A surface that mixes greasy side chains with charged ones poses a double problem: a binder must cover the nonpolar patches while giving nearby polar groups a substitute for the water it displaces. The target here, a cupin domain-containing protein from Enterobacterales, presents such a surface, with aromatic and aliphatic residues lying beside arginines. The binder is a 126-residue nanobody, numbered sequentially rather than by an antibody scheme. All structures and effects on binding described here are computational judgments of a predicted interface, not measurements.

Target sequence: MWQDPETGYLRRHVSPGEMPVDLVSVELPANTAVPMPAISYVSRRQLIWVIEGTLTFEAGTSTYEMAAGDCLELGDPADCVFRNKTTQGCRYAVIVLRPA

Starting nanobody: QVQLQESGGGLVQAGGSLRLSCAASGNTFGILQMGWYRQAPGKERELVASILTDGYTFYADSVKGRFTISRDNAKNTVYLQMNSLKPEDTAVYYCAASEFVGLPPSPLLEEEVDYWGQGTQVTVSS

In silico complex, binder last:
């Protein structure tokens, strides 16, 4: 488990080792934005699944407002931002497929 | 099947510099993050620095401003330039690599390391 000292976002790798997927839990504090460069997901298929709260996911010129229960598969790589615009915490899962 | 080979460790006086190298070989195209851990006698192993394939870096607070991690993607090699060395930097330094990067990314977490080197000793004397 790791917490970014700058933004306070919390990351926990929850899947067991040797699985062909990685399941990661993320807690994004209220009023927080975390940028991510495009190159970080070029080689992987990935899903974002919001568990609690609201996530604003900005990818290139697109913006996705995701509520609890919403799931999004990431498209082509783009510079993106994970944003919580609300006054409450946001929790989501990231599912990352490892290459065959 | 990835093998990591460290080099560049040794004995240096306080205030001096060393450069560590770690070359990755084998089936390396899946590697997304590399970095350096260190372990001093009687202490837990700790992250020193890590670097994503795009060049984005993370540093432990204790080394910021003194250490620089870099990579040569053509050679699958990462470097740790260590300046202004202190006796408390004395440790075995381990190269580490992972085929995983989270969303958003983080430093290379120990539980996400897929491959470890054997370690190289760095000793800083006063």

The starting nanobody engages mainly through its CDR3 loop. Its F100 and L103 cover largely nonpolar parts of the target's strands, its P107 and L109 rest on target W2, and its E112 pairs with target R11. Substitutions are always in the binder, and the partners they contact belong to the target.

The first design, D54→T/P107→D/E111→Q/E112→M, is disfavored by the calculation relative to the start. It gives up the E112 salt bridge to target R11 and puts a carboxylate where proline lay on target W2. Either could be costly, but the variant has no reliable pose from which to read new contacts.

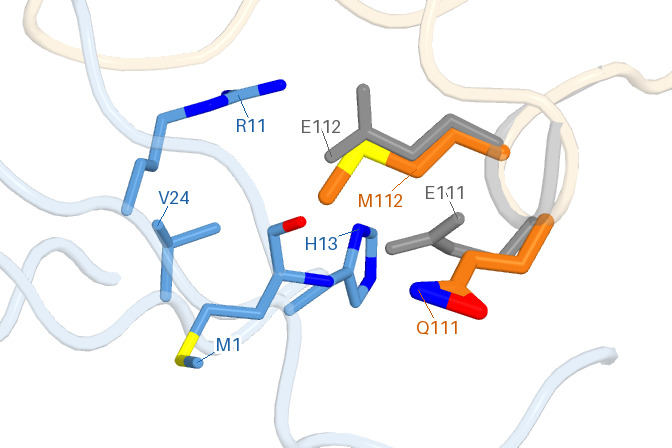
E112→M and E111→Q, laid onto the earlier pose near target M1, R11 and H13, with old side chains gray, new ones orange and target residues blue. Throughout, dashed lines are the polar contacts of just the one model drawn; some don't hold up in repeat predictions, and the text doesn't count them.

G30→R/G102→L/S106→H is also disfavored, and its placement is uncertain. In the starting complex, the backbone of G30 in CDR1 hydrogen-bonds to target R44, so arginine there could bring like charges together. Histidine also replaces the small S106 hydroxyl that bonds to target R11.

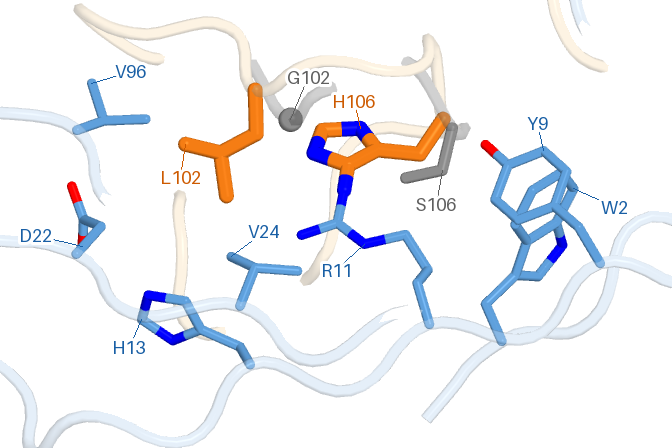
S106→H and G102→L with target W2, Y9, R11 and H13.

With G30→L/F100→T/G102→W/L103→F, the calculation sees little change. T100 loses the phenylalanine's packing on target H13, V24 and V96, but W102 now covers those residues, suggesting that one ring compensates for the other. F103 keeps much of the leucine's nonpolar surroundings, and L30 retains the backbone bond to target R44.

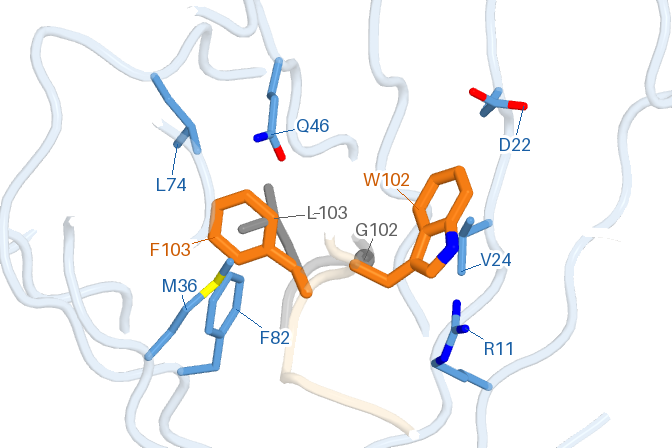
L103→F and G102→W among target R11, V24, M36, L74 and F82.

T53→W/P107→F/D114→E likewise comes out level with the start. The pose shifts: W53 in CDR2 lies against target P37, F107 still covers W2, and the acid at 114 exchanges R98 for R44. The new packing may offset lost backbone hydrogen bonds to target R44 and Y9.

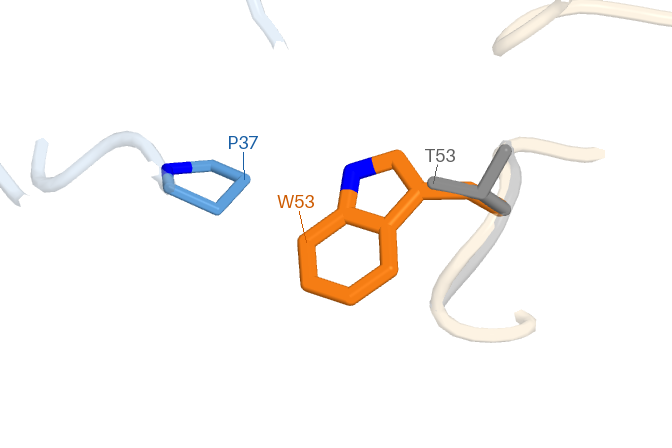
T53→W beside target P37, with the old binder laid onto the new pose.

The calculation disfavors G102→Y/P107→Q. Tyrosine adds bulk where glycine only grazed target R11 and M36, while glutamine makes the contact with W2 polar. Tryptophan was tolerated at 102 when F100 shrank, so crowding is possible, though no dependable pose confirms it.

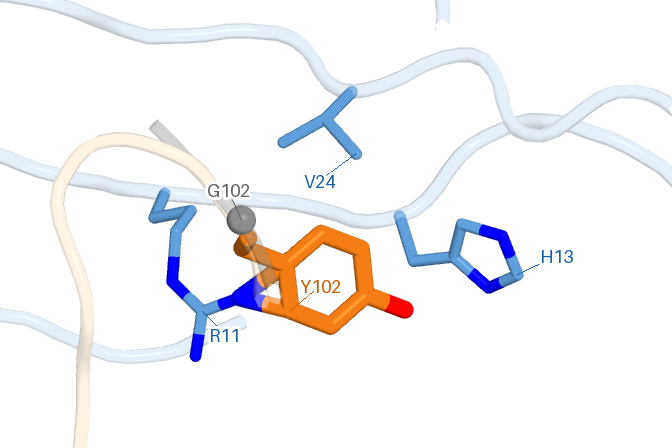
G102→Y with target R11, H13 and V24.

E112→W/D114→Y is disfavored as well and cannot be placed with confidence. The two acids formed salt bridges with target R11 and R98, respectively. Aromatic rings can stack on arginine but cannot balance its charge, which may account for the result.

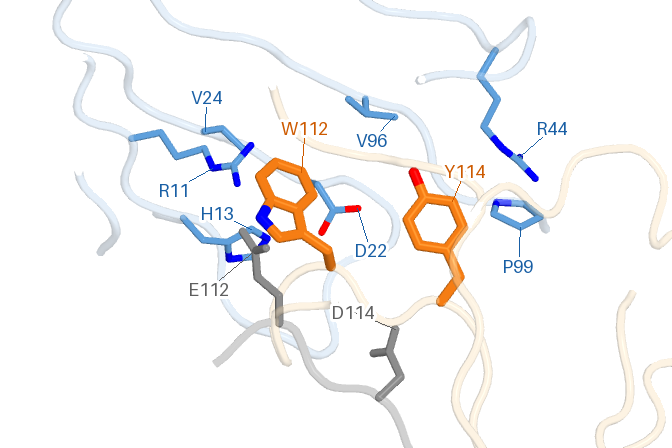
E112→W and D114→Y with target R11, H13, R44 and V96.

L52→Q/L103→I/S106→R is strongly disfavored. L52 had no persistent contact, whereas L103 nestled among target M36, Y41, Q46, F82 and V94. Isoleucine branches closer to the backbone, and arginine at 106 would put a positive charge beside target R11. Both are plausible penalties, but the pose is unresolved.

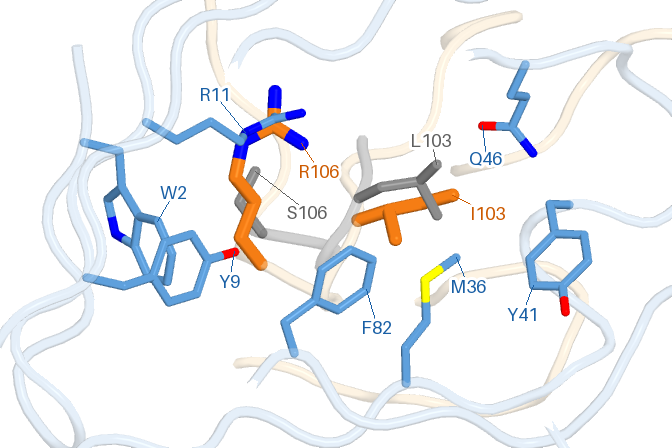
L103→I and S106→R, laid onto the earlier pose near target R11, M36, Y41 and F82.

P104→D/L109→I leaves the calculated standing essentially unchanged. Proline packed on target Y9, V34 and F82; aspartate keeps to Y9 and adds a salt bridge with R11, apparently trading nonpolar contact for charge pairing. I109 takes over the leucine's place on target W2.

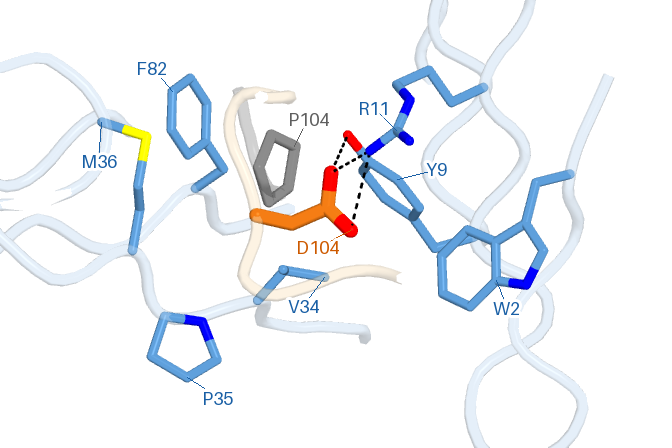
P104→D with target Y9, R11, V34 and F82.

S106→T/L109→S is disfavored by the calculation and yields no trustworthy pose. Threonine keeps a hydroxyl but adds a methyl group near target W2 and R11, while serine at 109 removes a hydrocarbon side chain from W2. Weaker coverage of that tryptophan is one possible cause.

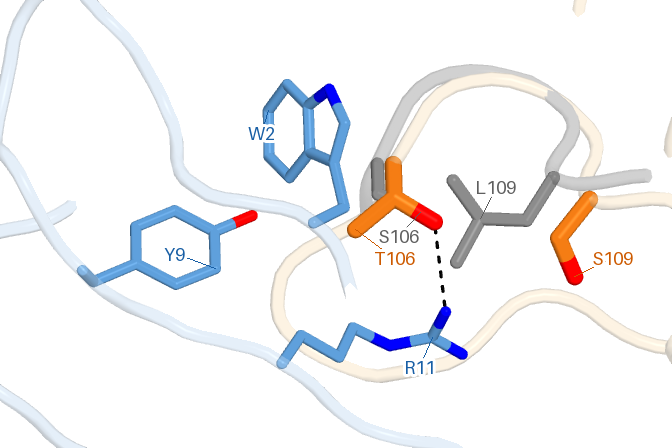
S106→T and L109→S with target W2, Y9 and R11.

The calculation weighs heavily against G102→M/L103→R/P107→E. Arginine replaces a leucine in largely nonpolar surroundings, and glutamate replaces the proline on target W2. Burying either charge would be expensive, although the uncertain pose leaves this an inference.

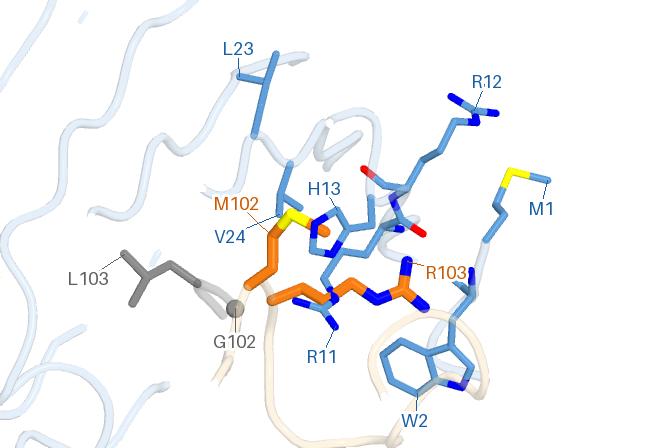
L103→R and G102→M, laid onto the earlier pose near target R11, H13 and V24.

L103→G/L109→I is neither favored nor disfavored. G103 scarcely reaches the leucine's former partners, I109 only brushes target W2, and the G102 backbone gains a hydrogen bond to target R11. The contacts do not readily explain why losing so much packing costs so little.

● **Goal of the exercise**
Retype all of the material above exactly; the pictures stay out.

● **Response for this exercise**
A surface that mixes greasy side chains with charged ones poses a double problem: a binder must cover the nonpolar patches while giving nearby polar groups a substitute for the water it displaces. The target here, a cupin domain-containing protein from Enterobacterales, presents such a surface, with aromatic and aliphatic residues lying beside arginines. The binder is a 126-residue nanobody, numbered sequentially rather than by an antibody scheme. All structures and effects on binding described here are computational judgments of a predicted interface, not measurements.

Target sequence: MWQDPETGYLRRHVSPGEMPVDLVSVELPANTAVPMPAISYVSRRQLIWVIEGTLTFEAGTSTYEMAAGDCLELGDPADCVFRNKTTQGCRYAVIVLRPA

Starting nanobody: QVQLQESGGGLVQAGGSLRLSCAASGNTFGILQMGWYRQAPGKERELVASILTDGYTFYADSVKGRFTISRDNAKNTVYLQMNSLKPEDTAVYYCAASEFVGLPPSPLLEEEVDYWGQGTQVTVSS

In silico complex, binder last:
């Protein structure tokens, strides 16, 4: 488990080792934005699944407002931002497929 | 099947510099993050620095401003330039690599390391 000292976002790798997927839990504090460069997901298929709260996911010129229960598969790589615009915490899962 | 080979460790006086190298070989195209851990006698192993394939870096607070991690993607090699060395930097330094990067990314977490080197000793004397 790791917490970014700058933004306070919390990351926990929850899947067991040797699985062909990685399941990661993320807690994004209220009023927080975390940028991510495009190159970080070029080689992987990935899903974002919001568990609690609201996530604003900005990818290139697109913006996705995701509520609890919403799931999004990431498209082509783009510079993106994970944003919580609300006054409450946001929790989501990231599912990352490892290459065959 | 990835093998990591460290080099560049040794004995240096306080205030001096060393450069560590770690070359990755084998089936390396899946590697997304590399970095350096260190372990001093009687202490837990700790992250020193890590670097994503795009060049984005993370540093432990204790080394910021003194250490620089870099990579040569053509050679699958990462470097740790260590300046202004202190006796408390004395440790075995381990190269580490992972085929995983989270969303958003983080430093290379120990539980996400897929491959470890054997370690190289760095000793800083006063």

The starting nanobody engages mainly through its CDR3 loop. Its F100 and L103 cover largely nonpolar parts of the target's strands, its P107 and L109 rest on target W2, and its E112 pairs with target R11. Substitutions are always in the binder, and the partners they contact belong to the target.

The first design, D54→T/P107→D/E111→Q/E112→M, is disfavored by the calculation relative to the start. It gives up the E112 salt bridge to target R11 and puts a carboxylate where proline lay on target W2. Either could be costly, but the variant has no reliable pose from which to read new contacts.

E112→M and E111→Q, laid onto the earlier pose near target M1, R11 and H13, with old side chains gray, new ones orange and target residues blue. Throughout, dashed lines are the polar contacts of just the one model drawn; some don't hold up in repeat predictions, and the text doesn't count them.

G30→R/G102→L/S106→H is also disfavored, and its placement is uncertain. In the starting complex, the backbone of G30 in CDR1 hydrogen-bonds to target R44, so arginine there could bring like charges together. Histidine also replaces the small S106 hydroxyl that bonds to target R11.

S106→H and G102→L with target W2, Y9, R11 and H13.

With G30→L/F100→T/G102→W/L103→F, the calculation sees little change. T100 loses the phenylalanine's packing on target H13, V24 and V96, but W102 now covers those residues, suggesting that one ring compensates for the other. F103 keeps much of the leucine's nonpolar surroundings, and L30 retains the backbone bond to target R44.

L103→F and G102→W among target R11, V24, M36, L74 and F82.

T53→W/P107→F/D114→E likewise comes out level with the start. The pose shifts: W53 in CDR2 lies against target P37, F107 still covers W2, and the acid at 114 exchanges R98 for R44. The new packing may offset lost backbone hydrogen bonds to target R44 and Y9.

T53→W beside target P37, with the old binder laid onto the new pose.

The calculation disfavors G102→Y/P107→Q. Tyrosine adds bulk where glycine only grazed target R11 and M36, while glutamine makes the contact with W2 polar. Tryptophan was tolerated at 102 when F100 shrank, so crowding is possible, though no dependable pose confirms it.

G102→Y with target R11, H13 and V24.

E112→W/D114→Y is disfavored as well and cannot be placed with confidence. The two acids formed salt bridges with target R11 and R98, respectively. Aromatic rings can stack on arginine but cannot balance its charge, which may account for the result.

E112→W and D114→Y with target R11, H13, R44 and V96.

L52→Q/L103→I/S106→R is strongly disfavored. L52 had no persistent contact, whereas L103 nestled among target M36, Y41, Q46, F82 and V94. Isoleucine branches closer to the backbone, and arginine at 106 would put a positive charge beside target R11. Both are plausible penalties, but the pose is unresolved.

L103→I and S106→R, laid onto the earlier pose near target R11, M36, Y41 and F82.

P104→D/L109→I leaves the calculated standing essentially unchanged. Proline packed on target Y9, V34 and F82; aspartate keeps to Y9 and adds a salt bridge with R11, apparently trading nonpolar contact for charge pairing. I109 takes over the leucine's place on target W2.

P104→D with target Y9, R11, V34 and F82.

S106→T/L109→S is disfavored by the calculation and yields no trustworthy pose. Threonine keeps a hydroxyl but adds a methyl group near target W2 and R11, while serine at 109 removes a hydrocarbon side chain from W2. Weaker coverage of that tryptophan is one possible cause.

S106→T and L109→S with target W2, Y9 and R11.

The calculation weighs heavily against G102→M/L103→R/P107→E. Arginine replaces a leucine in largely nonpolar surroundings, and glutamate replaces the proline on target W2. Burying either charge would be expensive, although the uncertain pose leaves this an inference.

L103→R and G102→M, laid onto the earlier pose near target R11, H13 and V24.

L103→G/L109→I is neither favored nor disfavored. G103 scarcely reaches the leucine's former partners, I109 only brushes target W2, and the G102 backbone gains a hydrogen bond to target R11. The contacts do not readily explain why losing so much packing costs so little.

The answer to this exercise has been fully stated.